Batman Logo Remains Trademarked in EU

THE HAGUE, Netherlands (CN) — An Italian company did not get away with contesting the copyright of the Caped Crusader on Wednesday, as the EU’s second-highest court rejected a claim the logo was too generic.

© and ™ DC Comics

Courthouse News Service reports on the win for the owner:

The comic creator has held the rights to use the logo on everything from Halloween costumes to novelty buttons for nearly a quarter-century. 

Naples-based Commerciale Italiana meanwhile argued that the logo — an oval with a bat representation inside — was too generic and accused the EUIPO of failing to not properly justify its rejection. 

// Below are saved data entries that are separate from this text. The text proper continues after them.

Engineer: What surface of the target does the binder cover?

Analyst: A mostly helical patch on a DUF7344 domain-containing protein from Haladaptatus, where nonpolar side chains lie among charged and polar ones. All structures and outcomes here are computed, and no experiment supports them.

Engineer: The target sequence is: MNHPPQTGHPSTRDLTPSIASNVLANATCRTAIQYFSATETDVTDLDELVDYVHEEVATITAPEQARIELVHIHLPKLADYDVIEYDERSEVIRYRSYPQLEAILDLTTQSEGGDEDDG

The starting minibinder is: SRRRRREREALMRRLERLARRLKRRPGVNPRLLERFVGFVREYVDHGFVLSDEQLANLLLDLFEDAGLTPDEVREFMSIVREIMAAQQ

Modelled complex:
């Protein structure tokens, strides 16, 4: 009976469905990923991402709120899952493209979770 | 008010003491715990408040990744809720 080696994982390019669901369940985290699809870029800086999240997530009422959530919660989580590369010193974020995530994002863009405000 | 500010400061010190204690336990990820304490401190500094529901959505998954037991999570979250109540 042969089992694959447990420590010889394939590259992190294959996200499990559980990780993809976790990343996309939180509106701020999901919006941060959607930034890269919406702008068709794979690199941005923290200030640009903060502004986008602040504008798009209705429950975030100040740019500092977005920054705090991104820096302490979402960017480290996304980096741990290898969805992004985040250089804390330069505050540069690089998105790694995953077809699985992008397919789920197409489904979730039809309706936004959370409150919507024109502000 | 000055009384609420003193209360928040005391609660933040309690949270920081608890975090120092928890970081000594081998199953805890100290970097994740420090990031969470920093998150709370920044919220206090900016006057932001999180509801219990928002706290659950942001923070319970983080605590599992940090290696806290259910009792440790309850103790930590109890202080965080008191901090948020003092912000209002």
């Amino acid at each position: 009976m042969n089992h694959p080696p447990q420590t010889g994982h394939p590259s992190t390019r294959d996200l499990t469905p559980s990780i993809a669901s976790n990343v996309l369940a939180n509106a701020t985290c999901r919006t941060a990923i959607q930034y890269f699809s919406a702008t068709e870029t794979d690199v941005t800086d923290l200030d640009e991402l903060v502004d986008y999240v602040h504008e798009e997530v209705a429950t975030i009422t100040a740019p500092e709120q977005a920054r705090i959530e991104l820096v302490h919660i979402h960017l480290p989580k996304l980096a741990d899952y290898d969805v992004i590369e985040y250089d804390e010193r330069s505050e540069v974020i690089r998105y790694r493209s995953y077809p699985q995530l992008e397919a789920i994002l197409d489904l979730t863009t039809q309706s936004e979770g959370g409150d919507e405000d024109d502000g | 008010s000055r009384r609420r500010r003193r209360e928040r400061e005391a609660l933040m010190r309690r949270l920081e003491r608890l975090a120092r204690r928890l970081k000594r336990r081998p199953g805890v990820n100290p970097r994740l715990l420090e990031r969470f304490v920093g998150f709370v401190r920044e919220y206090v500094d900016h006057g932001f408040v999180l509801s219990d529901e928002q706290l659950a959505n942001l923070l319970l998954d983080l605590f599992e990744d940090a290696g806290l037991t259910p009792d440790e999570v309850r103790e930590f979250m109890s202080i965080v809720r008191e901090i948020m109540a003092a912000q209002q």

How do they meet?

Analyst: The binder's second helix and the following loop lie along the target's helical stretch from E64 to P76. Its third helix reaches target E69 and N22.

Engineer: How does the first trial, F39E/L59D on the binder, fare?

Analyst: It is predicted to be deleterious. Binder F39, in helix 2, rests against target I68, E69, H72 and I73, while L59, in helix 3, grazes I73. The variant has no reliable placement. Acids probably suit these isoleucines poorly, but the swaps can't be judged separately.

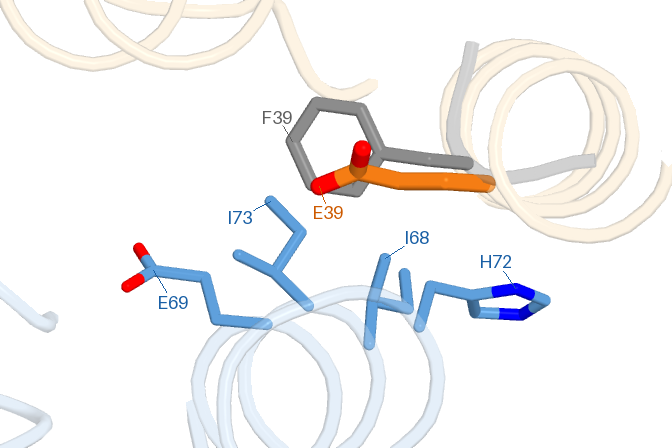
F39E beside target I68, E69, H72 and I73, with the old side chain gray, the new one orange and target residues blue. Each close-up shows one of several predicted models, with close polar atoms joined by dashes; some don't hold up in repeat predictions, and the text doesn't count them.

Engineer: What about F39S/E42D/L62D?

Luigi Aprile, Commerciale Italiana’s solo owner, wanted to be allowed to use the logo on a wide variety of goods, including T-shirts and party hats. 

The Luxembourg-based court found that the image was clearly connected to the crime fighter…

From the Reuters account:

The Italian company had asked EUIPO [European Union Intellectual Property Office] to annul the trademark for clothing and carnival items, saying that it lacked a distinctive character.

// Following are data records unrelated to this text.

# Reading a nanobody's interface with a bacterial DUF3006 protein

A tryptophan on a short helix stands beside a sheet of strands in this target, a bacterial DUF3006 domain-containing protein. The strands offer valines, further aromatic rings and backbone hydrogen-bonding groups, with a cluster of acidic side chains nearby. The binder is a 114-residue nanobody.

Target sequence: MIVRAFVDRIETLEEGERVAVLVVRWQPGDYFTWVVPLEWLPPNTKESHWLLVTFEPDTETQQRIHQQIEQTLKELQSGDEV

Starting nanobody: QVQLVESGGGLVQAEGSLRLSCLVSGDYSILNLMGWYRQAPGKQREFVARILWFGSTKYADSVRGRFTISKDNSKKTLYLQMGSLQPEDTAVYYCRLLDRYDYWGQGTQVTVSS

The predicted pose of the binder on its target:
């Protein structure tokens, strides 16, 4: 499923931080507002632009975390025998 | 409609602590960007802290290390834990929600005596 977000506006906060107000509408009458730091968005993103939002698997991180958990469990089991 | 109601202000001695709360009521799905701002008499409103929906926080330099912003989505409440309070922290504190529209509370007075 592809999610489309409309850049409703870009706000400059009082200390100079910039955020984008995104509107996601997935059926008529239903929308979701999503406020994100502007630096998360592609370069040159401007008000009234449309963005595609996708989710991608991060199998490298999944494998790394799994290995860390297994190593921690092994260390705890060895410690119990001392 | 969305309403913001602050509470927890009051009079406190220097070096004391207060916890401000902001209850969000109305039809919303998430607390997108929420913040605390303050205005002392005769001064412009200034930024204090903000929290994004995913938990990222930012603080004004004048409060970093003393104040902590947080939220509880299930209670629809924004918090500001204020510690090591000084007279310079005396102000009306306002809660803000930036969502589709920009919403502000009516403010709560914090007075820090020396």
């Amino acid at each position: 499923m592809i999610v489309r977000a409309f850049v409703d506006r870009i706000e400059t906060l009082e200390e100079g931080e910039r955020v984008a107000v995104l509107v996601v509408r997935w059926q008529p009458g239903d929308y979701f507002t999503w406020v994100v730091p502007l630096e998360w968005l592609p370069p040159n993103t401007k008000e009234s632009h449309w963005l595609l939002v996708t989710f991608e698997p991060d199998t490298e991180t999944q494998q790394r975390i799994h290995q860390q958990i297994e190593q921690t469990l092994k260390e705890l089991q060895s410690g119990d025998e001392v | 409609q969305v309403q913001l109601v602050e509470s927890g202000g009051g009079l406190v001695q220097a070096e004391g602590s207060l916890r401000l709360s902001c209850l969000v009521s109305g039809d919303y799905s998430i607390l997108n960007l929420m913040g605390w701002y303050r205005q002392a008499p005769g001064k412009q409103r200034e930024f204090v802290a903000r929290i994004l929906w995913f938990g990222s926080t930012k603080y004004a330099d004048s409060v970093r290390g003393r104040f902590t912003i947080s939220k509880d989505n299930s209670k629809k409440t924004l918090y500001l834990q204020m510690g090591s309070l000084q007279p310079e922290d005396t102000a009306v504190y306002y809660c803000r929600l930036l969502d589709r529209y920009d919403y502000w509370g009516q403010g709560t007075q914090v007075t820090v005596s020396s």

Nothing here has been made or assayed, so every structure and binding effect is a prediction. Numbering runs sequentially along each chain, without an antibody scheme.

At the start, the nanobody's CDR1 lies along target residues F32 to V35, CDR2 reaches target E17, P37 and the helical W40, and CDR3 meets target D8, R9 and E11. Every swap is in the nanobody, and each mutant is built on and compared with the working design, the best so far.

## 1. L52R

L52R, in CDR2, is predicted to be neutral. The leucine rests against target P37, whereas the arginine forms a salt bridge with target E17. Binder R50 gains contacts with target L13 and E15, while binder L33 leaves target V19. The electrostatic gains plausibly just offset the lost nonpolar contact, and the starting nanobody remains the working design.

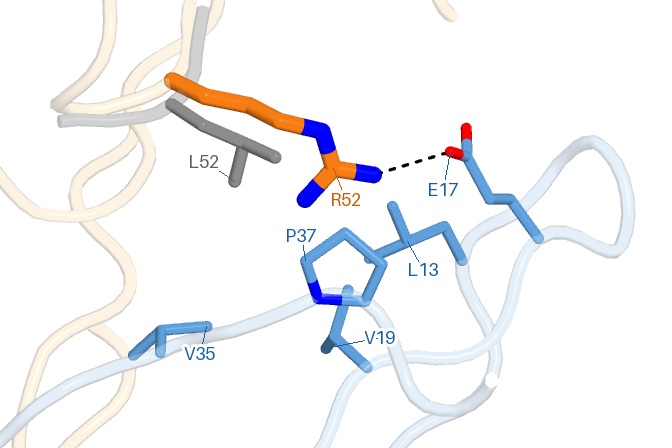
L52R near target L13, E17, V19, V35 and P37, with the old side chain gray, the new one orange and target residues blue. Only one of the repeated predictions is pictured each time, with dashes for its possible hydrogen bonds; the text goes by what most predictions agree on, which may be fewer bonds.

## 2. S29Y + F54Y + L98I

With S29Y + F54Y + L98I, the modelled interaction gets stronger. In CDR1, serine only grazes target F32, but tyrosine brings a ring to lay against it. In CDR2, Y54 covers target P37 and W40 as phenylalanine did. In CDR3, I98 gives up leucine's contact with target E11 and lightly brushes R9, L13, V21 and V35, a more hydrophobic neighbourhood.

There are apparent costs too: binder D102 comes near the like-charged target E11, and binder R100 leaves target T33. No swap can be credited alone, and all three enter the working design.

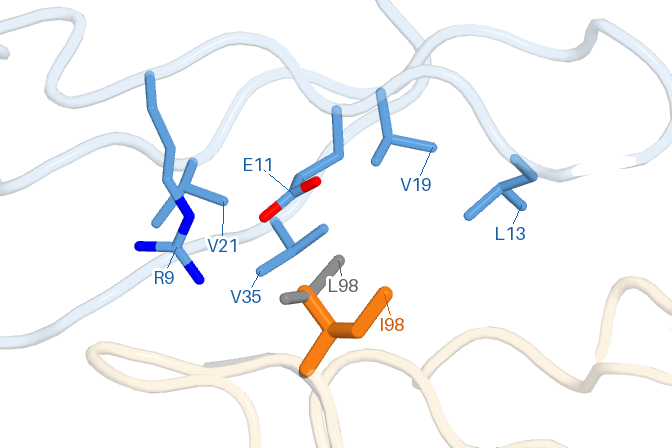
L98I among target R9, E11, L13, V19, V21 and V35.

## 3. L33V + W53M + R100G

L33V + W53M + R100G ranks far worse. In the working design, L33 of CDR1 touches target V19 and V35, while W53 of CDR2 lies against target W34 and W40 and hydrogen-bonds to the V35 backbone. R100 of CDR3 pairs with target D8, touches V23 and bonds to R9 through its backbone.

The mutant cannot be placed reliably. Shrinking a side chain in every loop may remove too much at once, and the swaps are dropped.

After EUIPO rejected its application, Commerciale Italiana Srl took its grievance to the Luxembourg-based General Court. Judges backed the EU trademark body.

So the question now is, How closely does an image have to be connected? Clearly some images are irrefutable.

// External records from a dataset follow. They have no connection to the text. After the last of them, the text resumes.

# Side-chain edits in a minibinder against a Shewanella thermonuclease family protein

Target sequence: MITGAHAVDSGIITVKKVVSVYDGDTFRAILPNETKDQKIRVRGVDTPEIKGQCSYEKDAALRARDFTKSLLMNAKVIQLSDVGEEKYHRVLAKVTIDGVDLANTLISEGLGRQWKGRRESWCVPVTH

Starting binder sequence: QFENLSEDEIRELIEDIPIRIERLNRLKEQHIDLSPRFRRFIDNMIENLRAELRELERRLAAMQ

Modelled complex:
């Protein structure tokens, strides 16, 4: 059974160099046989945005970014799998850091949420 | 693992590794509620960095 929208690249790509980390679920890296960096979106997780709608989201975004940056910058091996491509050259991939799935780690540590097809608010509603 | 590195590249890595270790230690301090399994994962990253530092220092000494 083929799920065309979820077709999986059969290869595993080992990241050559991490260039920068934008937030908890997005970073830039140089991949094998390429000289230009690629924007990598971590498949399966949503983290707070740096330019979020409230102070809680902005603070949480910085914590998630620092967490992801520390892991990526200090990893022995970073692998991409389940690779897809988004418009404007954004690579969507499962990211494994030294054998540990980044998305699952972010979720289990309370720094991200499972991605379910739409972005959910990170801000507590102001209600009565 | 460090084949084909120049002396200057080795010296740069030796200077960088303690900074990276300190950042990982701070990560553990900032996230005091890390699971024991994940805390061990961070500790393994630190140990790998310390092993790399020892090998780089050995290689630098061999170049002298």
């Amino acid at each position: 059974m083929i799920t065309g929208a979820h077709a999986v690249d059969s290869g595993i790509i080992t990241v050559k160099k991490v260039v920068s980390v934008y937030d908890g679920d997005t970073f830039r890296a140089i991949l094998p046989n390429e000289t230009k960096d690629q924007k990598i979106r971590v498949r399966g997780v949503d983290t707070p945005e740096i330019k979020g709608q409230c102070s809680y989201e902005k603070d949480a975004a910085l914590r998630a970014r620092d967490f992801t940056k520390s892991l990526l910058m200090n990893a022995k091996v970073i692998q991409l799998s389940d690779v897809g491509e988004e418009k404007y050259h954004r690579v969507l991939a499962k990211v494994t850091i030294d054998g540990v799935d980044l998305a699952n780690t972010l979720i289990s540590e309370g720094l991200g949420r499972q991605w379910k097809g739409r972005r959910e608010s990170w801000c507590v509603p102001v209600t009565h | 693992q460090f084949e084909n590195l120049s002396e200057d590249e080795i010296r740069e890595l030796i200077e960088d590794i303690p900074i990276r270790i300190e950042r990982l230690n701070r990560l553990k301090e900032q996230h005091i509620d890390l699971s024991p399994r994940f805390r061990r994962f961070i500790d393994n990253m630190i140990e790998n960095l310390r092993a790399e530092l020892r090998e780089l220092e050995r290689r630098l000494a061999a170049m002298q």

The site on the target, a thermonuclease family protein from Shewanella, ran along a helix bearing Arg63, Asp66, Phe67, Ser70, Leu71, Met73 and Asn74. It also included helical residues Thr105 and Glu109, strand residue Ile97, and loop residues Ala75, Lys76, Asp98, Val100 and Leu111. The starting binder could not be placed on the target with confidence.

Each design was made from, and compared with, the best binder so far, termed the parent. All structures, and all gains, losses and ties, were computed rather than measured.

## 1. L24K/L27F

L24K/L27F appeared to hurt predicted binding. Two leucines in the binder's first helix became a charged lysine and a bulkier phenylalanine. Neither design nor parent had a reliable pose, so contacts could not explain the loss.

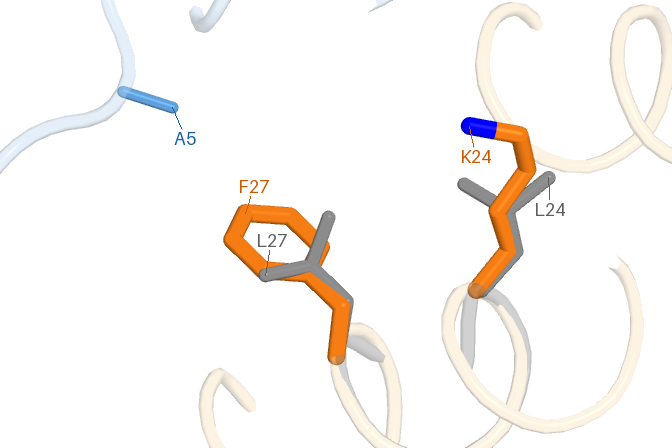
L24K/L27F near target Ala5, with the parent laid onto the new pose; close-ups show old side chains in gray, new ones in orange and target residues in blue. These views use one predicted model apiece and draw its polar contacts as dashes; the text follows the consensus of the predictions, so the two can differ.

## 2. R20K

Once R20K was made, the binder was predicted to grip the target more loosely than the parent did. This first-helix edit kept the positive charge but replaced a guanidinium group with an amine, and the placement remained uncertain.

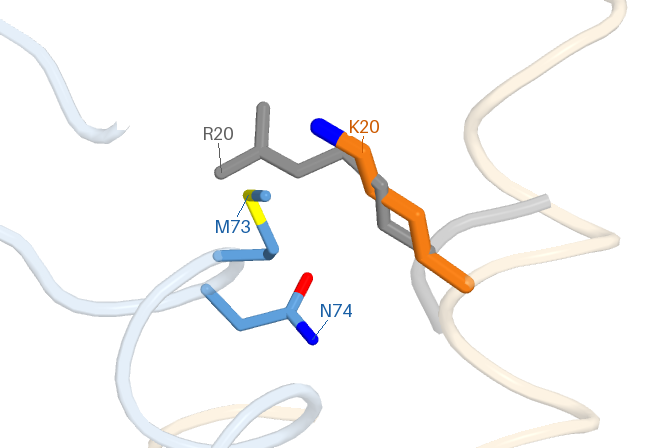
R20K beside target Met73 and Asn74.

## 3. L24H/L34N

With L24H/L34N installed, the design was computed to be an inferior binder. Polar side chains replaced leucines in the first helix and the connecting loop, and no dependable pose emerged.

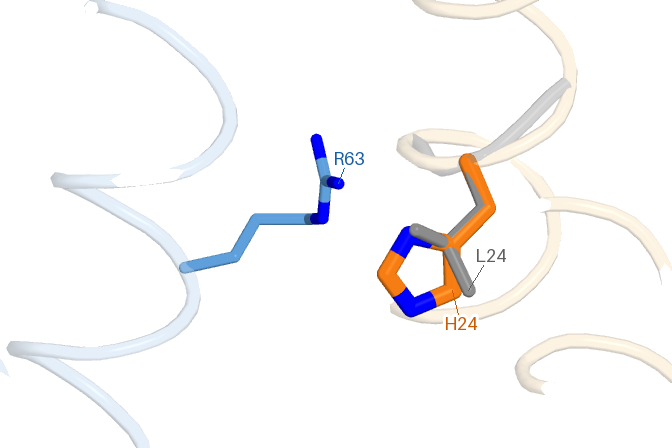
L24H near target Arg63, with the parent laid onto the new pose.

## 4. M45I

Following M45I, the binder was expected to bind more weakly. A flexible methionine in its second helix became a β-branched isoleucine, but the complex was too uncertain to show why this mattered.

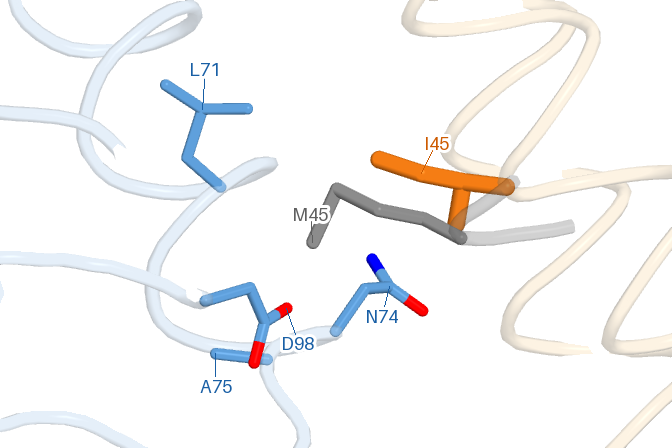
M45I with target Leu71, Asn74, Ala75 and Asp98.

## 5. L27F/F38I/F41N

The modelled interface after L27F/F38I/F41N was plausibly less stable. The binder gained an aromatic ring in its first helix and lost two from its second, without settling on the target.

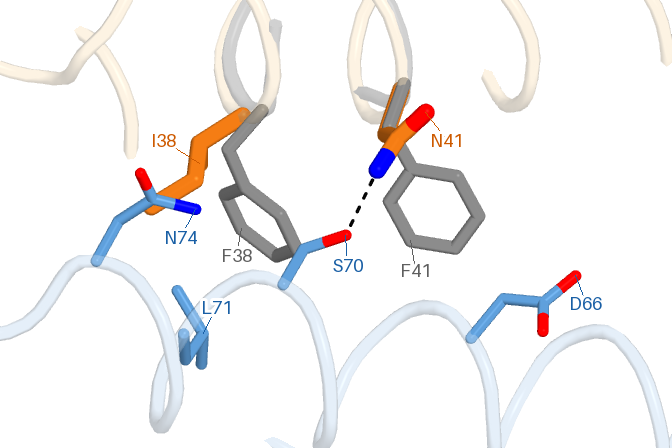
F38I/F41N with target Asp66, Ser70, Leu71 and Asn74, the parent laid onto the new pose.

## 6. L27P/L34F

But how about some others. Prince Valiant’s royal crest, Nancy’s three rocks, or Bizarro’s alien?

Would those pass muster in the European Court? Or even in a U.S. court?

One thought on “Batman Logo Remains Trademarked in EU

  1. The registered trademarking of the various symbols or logos is confimed by the Trademark office, and is sufficient to stand up in U.S. courts. I’m puzzled by the “more than a quarter of a century” statement. The oval Bat symbol was created in 1964 as Batman’s chest emblem (though the Bat-signal dates back to the early ’40s) and it was registered in 1966 in concert with the BATMAN TV series and all the attendant licensing that went on since then, which is 58 years. I guess that is more than a quarter century, but it’s also more than half a century. I would imagine the trademark was registered in Europe at just about the same time. I believe registering a trademark costs money, so unless Bushmiller or UFS tried wasting their money on registering those rocks (which would be way too generic to enforce), the answer to your question would be “no.” The same would probably be true for Val’s knight emblem, but Piraro’s alien might have a chance.